In this talk, I will present several works along my journey of using Occam’s Razor principle in deep learning research, drawing inspiration from applications in biology and self-driving. In particular, I will present our ongoing/recent works on fine-grained segmentation for specimen images, interpretable models for trait identification and discovery, building foundation models for the Tree of Life, and pre-training for 3D object detection. I will conclude this talk with quick overviews of other examples where Occam’s Razor principle works in deep learning.

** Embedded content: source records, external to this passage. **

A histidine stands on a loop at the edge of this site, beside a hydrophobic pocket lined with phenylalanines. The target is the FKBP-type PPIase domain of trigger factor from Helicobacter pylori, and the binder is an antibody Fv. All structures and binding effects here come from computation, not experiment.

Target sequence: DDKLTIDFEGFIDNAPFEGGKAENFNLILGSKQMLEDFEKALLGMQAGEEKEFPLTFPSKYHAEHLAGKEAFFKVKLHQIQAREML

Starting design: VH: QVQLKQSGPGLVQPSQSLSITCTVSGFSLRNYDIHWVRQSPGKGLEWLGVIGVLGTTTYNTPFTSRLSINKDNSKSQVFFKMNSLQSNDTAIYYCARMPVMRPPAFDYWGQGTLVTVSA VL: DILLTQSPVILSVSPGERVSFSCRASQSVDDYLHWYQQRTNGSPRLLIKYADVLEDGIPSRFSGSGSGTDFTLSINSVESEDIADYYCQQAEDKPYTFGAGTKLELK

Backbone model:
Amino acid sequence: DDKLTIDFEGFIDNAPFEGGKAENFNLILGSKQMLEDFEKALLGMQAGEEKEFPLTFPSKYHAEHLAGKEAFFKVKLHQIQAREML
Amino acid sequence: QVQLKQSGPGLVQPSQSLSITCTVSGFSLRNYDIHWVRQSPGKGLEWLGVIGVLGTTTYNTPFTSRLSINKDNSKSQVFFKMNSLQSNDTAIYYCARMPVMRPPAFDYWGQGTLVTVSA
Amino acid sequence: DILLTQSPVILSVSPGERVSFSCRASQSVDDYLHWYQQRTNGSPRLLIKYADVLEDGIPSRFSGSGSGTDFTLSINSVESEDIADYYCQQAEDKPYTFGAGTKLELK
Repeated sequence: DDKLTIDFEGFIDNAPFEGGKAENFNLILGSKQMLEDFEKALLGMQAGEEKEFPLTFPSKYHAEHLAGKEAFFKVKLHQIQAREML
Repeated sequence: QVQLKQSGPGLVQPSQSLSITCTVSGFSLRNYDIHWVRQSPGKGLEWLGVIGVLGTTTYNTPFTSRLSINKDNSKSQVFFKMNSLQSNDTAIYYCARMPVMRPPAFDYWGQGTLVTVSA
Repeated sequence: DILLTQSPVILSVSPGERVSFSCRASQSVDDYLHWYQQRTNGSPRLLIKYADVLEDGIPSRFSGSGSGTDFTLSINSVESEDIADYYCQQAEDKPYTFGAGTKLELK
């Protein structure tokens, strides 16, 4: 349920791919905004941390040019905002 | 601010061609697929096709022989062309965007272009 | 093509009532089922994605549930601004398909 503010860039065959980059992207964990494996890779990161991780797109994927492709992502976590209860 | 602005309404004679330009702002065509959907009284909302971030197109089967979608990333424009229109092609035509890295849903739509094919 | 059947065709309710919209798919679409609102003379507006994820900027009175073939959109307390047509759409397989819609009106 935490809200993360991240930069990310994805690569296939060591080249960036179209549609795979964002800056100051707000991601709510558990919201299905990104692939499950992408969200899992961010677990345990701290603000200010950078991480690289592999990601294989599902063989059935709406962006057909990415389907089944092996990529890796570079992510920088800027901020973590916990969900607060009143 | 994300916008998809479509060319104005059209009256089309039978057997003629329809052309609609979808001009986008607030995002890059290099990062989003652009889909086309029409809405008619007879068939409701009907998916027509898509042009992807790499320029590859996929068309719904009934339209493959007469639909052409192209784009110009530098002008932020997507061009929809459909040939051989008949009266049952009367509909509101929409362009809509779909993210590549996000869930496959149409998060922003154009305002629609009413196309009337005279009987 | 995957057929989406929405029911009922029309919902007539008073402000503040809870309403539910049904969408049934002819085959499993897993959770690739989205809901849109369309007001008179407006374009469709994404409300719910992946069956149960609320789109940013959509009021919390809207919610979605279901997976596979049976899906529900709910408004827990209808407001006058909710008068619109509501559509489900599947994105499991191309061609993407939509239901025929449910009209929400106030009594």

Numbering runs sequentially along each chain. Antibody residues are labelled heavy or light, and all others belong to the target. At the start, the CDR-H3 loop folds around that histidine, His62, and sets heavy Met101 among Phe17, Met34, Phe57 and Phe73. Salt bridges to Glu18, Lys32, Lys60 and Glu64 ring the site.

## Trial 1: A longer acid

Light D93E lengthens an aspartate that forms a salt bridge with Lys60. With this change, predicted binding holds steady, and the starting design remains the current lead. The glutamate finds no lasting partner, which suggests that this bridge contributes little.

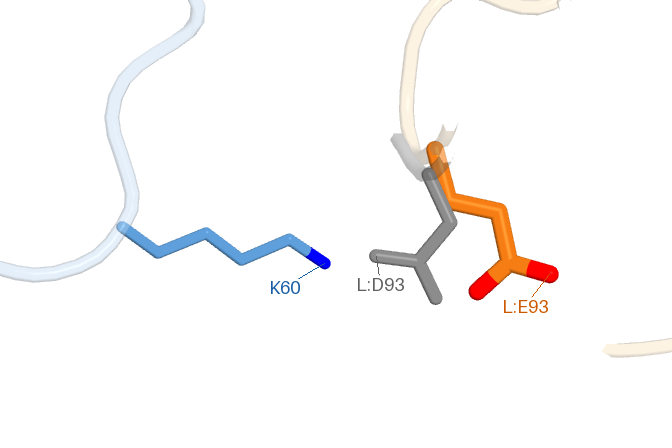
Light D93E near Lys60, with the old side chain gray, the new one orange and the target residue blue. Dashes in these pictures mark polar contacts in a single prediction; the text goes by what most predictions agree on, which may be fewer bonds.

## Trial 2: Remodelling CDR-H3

Bio: Wei-Lun (Harry) Chao (https://cse.osu.edu/people/chao.209) is a Distinguished Assistant Professor in the Department of Computer Science and Engineering (CSE) at the Ohio State University (OSU). His research interests are machine learning and computer vision and their applications in visual recognition, autonomous driving, biology, and healthcare, seeking to establish fundamental understandings and develop robust and widely applicable algorithms to resolve real-world challenges. He is particularly interested in learning from imperfect data problems in these domains, including limited, noise, heterogeneous, distribution-shifting, and inaccessible data. He was awarded the OSU College of Engineering Lumley Research Award in 2023, the OSU CSE Faculty Teaching Award in 2024, and a co-author of the CVPR 2024 Best Student Paper Award.
Before joining OSU, he was a Postdoctoral Associate at Cornell University, working with Kilian Weinberger, Mark Campbell, and Bharath Hariharan. He received his Ph.D. in Computer Science from the University of Southern California under the supervision of Fei Sha.